Michael Faucault expands on this notion in the chapter entitled the Carceral, which takes the panopticon to the next level, as it incorporates all aspects of society, from children’s education to hospital systems, into this omnipresent regulating and monitoring force. These examples display that the belief in surveillance acting as a deterrent for those with unsavoury thoughts have existed in Britain for over one-hundred and fifty years and are just reaching fruition at present times.
At current date, there are approximately 4.2 million closed-circuit television (CCTV) cameras monitoring Great Britain everyday, brandishing a ratio of nearly one per every fifteen people. In fact, it is estimated that the average person is viewed roughly three-hundred times a day, while carrying out regular business in even medium-sized cities. Many of these cameras not only survey the designated area, but have been technologically enhanced, coming equipped with intercoms, where the monitor can verbally reprimand violators in situations where physical police presence is not necessary.

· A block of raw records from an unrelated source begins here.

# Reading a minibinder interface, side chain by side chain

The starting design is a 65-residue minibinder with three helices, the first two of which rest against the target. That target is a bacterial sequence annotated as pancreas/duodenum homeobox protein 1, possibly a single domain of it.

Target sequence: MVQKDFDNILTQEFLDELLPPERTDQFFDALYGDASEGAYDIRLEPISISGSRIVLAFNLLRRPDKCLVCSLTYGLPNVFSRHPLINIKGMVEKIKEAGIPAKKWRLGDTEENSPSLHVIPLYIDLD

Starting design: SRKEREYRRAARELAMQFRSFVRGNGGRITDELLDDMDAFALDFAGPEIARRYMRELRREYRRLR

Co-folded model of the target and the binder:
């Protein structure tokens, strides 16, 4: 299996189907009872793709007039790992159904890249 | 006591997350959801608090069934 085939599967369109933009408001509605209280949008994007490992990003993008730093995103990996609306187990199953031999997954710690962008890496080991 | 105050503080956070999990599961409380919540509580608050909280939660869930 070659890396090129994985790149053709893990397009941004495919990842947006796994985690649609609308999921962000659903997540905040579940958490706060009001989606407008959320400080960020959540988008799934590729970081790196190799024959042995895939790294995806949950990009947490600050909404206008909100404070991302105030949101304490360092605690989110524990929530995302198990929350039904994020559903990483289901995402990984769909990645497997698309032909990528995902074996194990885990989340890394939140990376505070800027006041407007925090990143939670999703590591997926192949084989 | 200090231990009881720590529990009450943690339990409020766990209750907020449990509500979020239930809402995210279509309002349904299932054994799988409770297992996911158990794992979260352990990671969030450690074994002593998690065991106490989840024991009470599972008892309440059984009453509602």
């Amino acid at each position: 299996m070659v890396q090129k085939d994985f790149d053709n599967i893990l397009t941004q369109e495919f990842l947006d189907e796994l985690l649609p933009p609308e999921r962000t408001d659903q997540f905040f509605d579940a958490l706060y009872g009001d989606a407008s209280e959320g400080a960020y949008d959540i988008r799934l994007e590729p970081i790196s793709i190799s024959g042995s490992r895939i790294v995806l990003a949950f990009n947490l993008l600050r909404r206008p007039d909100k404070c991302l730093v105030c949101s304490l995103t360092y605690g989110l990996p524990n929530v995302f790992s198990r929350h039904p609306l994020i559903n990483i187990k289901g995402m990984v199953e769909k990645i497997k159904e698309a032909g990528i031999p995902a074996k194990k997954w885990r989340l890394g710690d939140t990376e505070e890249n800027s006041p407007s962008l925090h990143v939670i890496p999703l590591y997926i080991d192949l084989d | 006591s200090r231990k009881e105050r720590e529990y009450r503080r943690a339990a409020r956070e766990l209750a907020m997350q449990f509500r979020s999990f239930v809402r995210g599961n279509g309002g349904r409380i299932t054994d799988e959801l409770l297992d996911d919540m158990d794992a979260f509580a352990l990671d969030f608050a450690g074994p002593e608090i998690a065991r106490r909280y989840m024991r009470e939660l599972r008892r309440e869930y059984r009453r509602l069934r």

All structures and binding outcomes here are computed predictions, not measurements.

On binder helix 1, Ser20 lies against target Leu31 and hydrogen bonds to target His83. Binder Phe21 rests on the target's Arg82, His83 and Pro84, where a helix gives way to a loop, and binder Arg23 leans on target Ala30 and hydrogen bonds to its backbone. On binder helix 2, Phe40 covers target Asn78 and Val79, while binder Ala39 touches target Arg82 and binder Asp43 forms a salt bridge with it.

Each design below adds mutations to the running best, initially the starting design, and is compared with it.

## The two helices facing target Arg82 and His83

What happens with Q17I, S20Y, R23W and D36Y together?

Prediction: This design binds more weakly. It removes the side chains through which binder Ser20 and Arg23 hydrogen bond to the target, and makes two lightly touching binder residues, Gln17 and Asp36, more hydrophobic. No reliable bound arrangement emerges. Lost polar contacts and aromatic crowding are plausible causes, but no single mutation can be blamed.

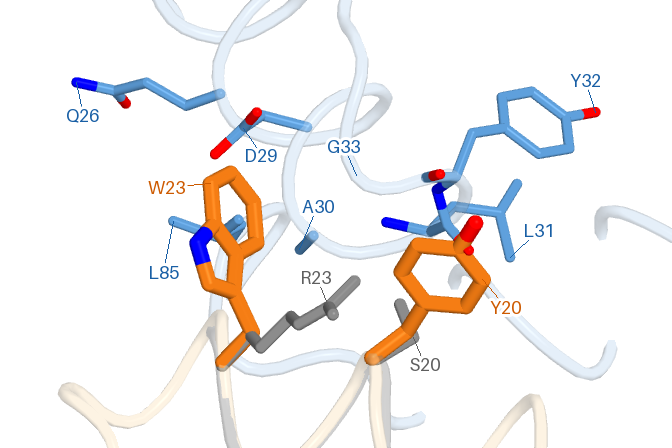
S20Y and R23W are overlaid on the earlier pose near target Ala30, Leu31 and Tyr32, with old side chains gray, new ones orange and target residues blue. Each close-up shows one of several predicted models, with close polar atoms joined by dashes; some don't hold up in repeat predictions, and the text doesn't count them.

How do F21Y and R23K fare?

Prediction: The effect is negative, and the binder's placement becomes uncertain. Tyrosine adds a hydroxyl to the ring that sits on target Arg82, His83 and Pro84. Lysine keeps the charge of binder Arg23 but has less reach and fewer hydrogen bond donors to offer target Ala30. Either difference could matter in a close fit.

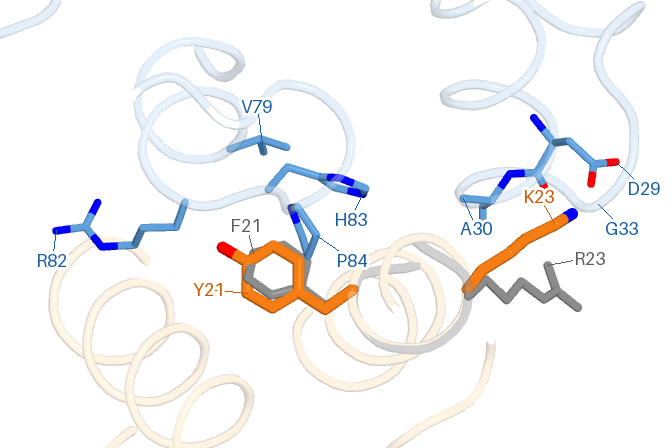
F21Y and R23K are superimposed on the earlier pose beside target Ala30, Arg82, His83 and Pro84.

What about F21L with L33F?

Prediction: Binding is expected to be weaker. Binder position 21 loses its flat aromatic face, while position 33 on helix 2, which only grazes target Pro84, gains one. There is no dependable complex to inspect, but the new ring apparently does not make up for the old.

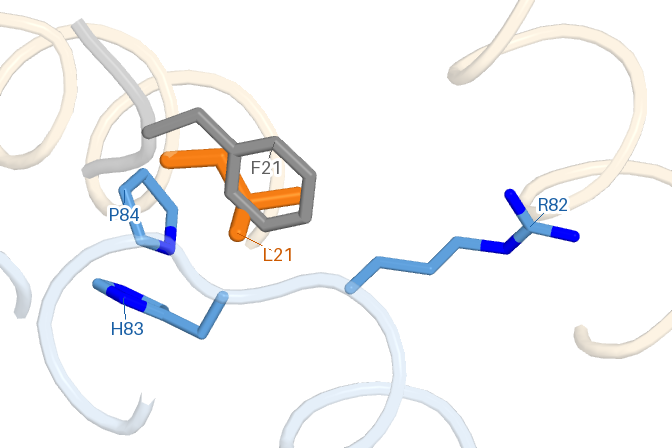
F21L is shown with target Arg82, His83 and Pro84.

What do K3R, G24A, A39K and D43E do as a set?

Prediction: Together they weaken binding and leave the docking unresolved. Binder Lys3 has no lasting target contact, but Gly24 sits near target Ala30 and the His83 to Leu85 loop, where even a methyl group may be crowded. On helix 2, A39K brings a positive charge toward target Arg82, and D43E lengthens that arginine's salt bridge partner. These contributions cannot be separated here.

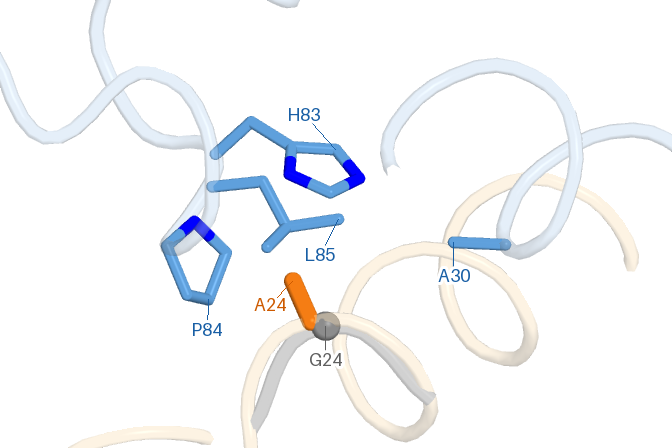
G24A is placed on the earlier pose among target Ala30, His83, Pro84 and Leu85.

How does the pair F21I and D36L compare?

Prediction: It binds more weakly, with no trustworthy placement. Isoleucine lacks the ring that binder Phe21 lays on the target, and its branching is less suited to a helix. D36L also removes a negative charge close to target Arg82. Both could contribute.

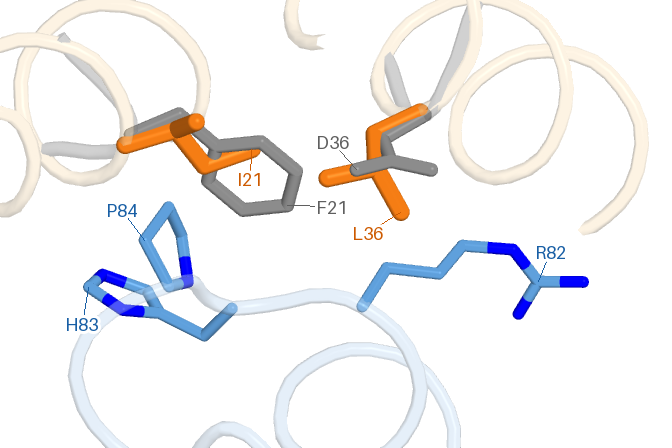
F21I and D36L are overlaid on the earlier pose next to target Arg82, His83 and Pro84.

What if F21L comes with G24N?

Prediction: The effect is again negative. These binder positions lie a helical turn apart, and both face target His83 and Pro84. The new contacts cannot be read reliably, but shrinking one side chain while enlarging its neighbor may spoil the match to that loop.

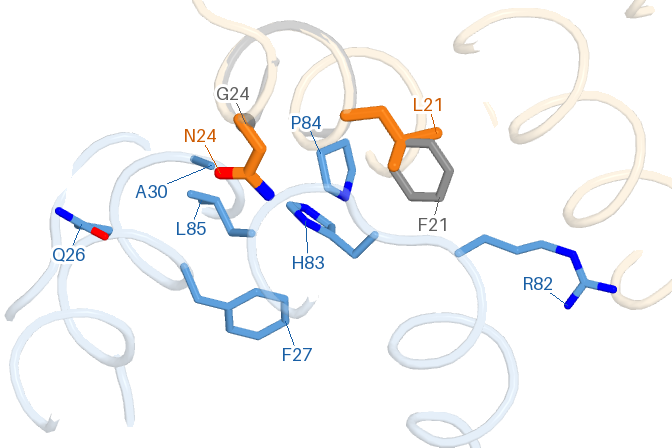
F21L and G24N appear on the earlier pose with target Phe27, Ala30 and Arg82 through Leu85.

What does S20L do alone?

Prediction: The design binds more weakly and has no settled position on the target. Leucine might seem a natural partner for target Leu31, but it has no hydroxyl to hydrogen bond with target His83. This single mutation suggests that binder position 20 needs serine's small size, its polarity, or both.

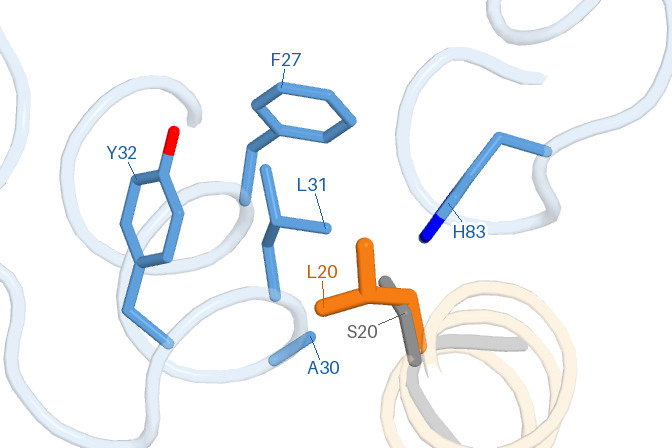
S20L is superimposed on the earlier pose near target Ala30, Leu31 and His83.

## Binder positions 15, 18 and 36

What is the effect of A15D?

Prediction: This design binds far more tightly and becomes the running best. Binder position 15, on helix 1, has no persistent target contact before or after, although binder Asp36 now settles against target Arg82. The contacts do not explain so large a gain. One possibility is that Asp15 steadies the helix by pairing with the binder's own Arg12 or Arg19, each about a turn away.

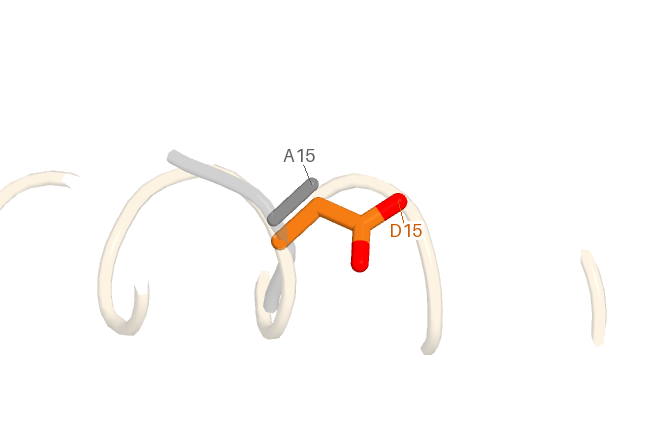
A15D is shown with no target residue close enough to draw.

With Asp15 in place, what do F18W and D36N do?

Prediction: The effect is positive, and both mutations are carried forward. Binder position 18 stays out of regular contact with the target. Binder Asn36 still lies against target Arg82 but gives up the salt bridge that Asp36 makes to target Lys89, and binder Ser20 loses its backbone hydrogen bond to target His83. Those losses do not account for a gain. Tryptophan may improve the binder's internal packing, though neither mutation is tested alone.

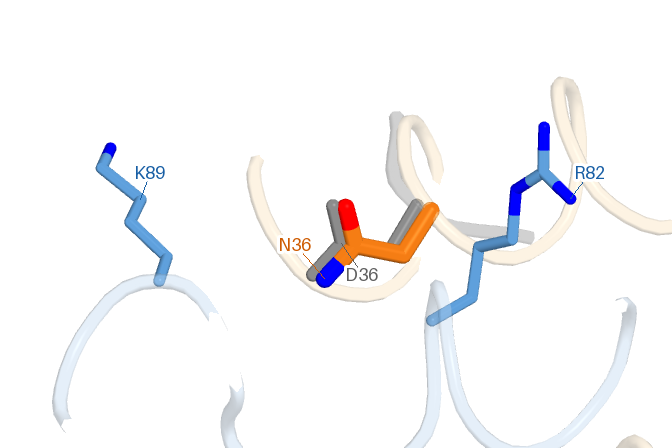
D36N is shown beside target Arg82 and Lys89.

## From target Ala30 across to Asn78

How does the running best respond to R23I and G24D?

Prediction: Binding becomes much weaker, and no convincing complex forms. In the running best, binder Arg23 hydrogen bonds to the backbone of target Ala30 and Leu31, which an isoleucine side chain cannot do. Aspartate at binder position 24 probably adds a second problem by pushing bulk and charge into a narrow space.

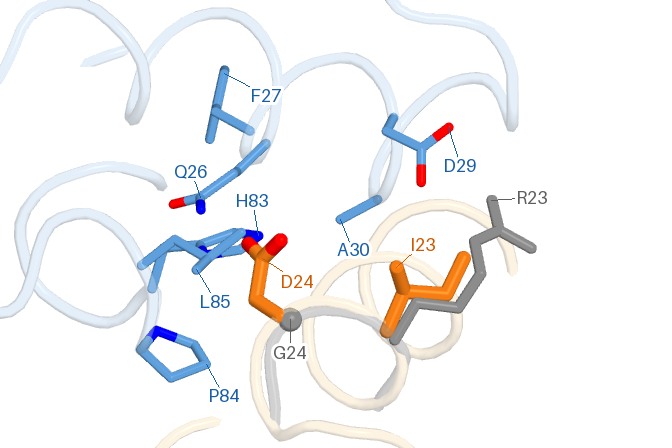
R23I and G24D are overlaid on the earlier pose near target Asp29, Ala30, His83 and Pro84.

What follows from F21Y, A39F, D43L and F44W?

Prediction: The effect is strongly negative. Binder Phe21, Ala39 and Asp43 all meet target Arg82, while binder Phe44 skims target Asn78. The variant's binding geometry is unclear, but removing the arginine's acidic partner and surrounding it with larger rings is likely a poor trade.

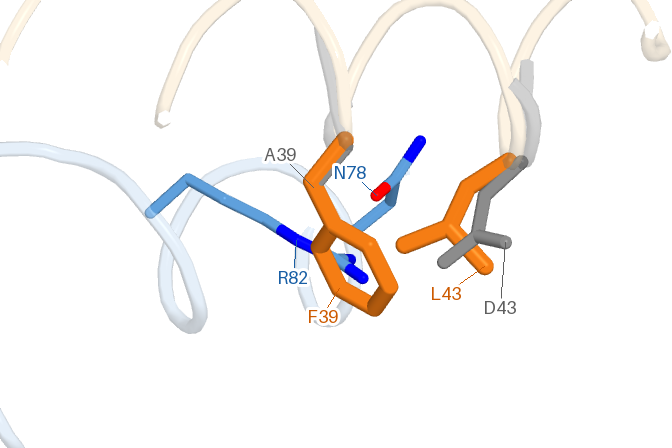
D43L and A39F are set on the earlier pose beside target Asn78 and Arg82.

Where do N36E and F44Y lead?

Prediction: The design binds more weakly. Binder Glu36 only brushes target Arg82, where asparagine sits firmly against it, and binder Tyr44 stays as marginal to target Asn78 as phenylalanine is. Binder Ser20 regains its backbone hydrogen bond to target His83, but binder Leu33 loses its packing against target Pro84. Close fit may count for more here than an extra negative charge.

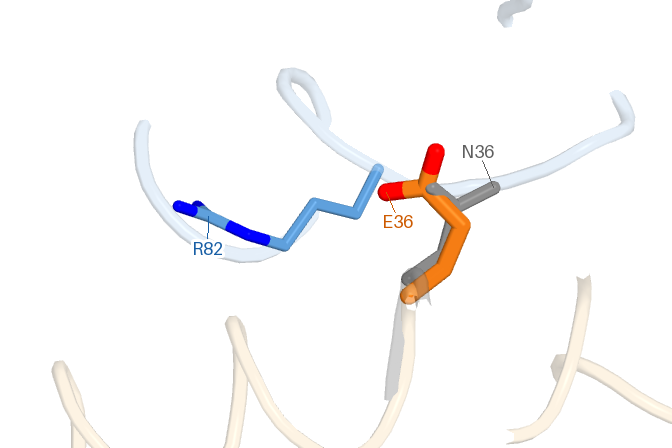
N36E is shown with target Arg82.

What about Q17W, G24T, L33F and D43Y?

This frantic surge in surveillance capabilities in Britain have been adopted as recently as 1999, when the government spent over $200 million to maintain security in a time of uncertainty, following decades of violent acts by the IRA. This history, mixed with the militant group’s refusal to disarm following the signing of the 1998 Belfast Agreement between Northern Ireland and the British government, led to the vast expansion in monitoring for the purpose of security. Of course, these implementations came a few years before the September 11 bombings in New York and a number of years before the Madrid and London bombings, which took place later in the decade, which many have attributed to the start of anti-terror precautions and surveillance systems being implemented across the world.
The topic of constant surveillance across the UK has raised a number of debates in the public realm as to whether the amount of civilian surveillance in Britain has created an authoritarian police-state regime in a nation who for years has been accredited with being one of the world’s democratic watchdogs. When discussing this issue, it is necessary to point out that monitoring civilians in their everyday activities does infringe on the democratic freedoms which the British government has constitutionally abided by, in some cases, since the drafting of the first Magna Carta in 1215. However, it is equally necessary to emphasize that these measures do have positive effects for the security of the state, if not in a deterring role, than definitely by apprehending or identifying suspects, both in the act or afterwards. Good examples of this were mentioned in the case study introduction, where police were able to identify a number of parties involved in the 2005 London transportation bombings, as well as saving countless lives and injuries by diffusing a plot to detonate a strategically placed auto-bomb in July 2007. Examples like this continue to legitimize the civilian surveillance practices employed by the British government, both in the eye of the policy-maker and a good portion of the citizens, who wish to live in a secure, non-violent environment.